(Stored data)
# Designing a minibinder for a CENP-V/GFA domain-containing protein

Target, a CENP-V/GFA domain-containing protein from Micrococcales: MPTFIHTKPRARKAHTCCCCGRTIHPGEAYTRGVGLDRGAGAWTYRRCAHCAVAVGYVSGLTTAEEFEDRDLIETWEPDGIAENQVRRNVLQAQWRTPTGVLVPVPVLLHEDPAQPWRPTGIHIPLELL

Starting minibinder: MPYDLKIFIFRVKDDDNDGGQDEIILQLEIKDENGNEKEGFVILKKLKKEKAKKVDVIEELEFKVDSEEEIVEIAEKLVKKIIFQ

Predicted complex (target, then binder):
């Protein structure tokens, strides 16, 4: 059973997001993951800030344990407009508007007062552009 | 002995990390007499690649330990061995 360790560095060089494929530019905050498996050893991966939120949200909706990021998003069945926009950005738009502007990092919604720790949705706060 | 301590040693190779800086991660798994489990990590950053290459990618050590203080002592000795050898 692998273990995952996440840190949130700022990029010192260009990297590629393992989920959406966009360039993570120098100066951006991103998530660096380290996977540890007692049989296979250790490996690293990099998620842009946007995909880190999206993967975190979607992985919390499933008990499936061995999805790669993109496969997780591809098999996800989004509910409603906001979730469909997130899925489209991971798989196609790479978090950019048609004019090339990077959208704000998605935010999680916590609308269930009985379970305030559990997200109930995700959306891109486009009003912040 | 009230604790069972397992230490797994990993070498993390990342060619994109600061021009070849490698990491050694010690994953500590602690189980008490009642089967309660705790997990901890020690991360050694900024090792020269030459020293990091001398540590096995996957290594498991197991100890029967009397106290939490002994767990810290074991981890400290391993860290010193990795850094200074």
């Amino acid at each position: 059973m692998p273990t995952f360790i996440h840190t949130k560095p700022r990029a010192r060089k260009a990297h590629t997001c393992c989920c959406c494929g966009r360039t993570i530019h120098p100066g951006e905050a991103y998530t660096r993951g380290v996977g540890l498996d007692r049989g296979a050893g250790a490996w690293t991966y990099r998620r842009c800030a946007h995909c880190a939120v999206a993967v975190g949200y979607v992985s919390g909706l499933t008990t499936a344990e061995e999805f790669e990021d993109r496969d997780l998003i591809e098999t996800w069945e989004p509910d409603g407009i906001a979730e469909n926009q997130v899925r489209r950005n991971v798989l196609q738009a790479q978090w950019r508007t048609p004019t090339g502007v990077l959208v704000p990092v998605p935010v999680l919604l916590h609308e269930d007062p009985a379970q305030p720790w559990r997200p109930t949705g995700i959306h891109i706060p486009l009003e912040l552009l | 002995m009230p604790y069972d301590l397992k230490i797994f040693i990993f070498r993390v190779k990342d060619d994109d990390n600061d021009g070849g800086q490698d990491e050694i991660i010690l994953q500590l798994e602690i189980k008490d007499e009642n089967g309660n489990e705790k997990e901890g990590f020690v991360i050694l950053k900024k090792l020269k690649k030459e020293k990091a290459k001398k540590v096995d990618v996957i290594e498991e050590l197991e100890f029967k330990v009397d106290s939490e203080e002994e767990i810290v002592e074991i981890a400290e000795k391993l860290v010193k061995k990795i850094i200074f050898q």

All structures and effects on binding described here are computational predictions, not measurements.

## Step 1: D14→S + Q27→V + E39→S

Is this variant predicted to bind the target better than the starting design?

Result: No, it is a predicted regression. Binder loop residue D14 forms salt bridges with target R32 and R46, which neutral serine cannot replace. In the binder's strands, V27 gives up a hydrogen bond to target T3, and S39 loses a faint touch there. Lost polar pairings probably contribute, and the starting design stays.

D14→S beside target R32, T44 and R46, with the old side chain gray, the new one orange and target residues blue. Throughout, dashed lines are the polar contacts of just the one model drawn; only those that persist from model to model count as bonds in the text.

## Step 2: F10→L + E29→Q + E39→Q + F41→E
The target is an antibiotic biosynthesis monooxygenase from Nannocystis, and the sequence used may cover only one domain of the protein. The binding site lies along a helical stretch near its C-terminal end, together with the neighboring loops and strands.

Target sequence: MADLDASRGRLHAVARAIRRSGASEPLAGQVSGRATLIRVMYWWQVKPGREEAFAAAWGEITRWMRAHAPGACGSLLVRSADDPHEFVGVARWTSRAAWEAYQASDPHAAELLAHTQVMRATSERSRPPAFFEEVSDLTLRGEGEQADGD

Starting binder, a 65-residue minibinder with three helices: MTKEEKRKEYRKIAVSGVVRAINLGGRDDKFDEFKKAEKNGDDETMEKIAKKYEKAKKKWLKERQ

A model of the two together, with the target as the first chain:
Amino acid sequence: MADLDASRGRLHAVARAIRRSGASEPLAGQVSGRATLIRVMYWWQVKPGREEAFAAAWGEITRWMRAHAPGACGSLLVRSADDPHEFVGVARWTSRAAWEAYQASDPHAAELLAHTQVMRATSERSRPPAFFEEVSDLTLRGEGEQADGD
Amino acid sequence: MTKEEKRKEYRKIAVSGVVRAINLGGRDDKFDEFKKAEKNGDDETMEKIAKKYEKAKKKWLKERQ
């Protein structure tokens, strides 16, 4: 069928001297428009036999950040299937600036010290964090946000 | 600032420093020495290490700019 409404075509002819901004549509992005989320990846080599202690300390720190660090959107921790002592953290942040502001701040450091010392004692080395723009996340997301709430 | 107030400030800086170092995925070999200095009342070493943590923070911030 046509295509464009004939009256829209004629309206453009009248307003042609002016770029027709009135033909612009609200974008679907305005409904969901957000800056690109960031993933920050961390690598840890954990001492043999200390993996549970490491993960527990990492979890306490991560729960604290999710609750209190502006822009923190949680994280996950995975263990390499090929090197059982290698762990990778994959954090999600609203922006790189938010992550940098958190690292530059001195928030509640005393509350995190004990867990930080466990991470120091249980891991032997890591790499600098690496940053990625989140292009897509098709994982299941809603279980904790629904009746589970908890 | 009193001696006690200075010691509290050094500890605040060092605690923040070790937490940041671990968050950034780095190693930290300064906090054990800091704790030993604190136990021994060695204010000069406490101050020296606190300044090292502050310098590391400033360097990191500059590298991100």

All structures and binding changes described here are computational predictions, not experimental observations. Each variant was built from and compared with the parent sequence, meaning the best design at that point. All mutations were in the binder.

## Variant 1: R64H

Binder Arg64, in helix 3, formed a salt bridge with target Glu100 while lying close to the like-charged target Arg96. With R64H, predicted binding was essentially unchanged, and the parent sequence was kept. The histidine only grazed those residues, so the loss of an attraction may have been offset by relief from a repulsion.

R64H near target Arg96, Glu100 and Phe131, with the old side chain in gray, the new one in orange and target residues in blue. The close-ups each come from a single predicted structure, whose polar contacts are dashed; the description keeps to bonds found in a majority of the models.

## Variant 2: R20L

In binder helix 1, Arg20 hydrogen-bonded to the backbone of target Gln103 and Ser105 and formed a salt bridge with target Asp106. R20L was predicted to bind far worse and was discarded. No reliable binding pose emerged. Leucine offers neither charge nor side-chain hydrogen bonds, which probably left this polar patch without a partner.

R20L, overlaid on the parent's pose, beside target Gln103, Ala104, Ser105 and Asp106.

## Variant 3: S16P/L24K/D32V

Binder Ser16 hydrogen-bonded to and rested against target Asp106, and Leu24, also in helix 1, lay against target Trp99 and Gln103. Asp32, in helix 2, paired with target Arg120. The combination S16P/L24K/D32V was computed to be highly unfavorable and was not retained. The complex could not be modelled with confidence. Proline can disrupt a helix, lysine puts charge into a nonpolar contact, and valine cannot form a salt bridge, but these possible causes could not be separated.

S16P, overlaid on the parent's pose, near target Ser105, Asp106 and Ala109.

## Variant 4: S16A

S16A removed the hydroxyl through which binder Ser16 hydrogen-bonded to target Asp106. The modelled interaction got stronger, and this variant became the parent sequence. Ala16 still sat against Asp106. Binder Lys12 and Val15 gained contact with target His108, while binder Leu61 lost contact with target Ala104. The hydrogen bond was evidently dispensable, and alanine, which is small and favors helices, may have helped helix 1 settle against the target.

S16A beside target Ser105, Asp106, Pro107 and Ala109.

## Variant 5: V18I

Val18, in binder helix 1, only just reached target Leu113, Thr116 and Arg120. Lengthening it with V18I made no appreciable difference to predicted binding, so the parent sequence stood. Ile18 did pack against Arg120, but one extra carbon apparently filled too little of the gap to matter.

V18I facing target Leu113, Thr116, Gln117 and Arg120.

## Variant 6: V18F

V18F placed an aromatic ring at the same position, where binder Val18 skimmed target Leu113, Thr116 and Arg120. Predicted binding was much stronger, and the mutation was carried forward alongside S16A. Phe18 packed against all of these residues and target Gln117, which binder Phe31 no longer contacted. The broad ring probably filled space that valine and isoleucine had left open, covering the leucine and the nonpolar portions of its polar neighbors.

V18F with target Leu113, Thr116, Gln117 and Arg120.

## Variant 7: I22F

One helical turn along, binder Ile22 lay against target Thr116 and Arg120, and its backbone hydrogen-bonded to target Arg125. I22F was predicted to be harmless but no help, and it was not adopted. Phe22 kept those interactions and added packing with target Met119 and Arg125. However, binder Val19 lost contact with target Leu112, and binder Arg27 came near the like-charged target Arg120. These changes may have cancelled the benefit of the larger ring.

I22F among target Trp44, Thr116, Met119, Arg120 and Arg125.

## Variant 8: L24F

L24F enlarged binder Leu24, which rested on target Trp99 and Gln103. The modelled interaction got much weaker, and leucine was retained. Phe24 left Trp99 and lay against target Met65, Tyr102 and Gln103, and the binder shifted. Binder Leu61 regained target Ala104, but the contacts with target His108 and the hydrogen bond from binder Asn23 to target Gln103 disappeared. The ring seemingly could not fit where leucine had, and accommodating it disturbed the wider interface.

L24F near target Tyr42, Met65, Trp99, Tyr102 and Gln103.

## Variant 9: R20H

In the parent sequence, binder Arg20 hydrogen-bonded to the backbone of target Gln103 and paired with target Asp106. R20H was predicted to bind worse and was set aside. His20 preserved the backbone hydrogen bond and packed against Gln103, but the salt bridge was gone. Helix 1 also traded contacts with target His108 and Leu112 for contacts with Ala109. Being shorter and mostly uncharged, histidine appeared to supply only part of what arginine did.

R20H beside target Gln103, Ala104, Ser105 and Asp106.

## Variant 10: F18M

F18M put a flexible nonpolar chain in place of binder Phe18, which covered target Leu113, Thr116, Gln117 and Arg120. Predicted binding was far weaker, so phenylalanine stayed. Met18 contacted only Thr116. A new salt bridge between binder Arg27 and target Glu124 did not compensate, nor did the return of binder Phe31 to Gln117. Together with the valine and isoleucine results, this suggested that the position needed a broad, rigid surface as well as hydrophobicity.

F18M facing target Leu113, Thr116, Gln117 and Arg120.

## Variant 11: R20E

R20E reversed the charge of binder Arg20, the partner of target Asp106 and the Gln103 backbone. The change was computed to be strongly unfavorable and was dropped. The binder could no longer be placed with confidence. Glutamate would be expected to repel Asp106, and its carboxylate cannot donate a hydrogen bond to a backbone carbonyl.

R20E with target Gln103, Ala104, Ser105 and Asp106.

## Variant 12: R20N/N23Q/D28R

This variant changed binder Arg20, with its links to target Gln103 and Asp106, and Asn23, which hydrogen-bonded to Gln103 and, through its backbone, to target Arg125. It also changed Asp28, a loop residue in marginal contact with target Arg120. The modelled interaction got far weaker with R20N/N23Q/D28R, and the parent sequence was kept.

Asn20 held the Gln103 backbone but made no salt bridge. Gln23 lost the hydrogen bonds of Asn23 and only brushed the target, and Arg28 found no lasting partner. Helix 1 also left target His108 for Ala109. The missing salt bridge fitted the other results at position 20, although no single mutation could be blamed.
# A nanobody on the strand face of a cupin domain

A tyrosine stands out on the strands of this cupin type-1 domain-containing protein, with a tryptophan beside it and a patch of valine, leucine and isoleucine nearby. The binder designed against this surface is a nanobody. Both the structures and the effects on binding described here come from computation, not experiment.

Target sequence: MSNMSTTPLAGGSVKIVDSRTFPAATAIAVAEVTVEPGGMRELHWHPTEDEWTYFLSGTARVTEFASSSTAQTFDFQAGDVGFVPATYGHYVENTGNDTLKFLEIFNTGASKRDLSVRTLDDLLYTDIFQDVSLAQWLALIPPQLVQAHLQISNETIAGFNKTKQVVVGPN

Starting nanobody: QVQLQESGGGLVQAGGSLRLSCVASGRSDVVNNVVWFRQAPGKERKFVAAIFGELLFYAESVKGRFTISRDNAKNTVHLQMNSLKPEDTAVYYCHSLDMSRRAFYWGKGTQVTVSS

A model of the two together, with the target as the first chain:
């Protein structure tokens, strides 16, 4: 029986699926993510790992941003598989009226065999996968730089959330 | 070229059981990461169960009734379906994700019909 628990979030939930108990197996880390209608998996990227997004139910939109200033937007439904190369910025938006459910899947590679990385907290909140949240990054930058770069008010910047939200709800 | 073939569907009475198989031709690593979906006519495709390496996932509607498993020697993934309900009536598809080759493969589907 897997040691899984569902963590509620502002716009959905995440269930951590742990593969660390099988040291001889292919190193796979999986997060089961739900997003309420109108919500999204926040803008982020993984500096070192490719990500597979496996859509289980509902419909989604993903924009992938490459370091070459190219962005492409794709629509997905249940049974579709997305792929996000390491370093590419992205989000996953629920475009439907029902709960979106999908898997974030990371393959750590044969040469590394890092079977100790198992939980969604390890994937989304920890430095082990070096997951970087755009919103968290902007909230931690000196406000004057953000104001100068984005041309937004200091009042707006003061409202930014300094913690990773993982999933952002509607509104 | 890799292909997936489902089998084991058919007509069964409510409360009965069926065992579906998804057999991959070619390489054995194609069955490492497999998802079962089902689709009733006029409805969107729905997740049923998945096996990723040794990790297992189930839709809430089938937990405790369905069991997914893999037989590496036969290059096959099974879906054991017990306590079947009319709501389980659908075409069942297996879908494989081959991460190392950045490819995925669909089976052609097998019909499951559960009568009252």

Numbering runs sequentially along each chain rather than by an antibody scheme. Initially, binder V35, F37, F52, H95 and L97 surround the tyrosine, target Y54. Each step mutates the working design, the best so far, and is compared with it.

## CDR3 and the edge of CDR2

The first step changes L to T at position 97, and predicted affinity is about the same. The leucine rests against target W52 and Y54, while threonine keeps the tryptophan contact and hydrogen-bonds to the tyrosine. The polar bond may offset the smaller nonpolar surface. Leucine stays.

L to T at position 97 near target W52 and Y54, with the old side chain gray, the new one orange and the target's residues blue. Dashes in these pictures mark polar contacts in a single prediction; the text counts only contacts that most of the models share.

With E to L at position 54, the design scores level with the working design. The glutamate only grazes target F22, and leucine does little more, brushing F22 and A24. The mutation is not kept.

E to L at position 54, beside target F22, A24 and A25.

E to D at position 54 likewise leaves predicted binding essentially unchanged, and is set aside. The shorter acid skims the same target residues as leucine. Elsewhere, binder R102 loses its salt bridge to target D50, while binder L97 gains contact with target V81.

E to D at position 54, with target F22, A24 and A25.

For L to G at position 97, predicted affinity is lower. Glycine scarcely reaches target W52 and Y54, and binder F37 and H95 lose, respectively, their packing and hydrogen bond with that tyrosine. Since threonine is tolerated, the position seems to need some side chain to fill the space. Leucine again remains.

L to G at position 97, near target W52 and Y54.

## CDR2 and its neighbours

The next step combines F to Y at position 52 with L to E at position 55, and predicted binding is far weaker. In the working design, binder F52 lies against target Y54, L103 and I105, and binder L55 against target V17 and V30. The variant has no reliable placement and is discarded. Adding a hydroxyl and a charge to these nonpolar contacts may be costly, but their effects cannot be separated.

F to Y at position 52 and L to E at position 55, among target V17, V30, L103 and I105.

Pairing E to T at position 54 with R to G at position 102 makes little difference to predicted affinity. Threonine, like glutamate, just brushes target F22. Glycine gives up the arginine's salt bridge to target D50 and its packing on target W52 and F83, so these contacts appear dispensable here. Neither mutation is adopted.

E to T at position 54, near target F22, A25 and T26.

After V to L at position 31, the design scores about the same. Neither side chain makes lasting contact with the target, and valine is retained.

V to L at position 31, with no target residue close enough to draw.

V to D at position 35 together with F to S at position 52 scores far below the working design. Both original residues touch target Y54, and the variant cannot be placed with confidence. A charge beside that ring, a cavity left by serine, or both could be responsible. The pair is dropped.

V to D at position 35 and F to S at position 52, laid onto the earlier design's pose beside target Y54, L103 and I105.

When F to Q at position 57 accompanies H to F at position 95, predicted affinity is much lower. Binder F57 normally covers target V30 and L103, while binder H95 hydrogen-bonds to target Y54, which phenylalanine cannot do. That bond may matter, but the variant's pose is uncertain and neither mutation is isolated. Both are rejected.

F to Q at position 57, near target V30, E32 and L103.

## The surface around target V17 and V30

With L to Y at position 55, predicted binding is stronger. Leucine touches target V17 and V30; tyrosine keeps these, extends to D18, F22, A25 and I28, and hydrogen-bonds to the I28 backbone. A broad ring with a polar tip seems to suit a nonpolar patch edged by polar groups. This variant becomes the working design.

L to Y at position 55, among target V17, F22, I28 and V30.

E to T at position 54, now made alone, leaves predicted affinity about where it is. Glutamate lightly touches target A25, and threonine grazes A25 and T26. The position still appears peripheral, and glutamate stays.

• _Task objective_
The lines that mention the word "text" should be pulled from the records above.

• _Exercise output_
D14→S beside target R32, T44 and R46, with the old side chain gray, the new one orange and target residues blue. Throughout, dashed lines are the polar contacts of just the one model drawn; only those that persist from model to model count as bonds in the text.
L to T at position 97 near target W52 and Y54, with the old side chain gray, the new one orange and the target's residues blue. Dashes in these pictures mark polar contacts in a single prediction; the text counts only contacts that most of the models share.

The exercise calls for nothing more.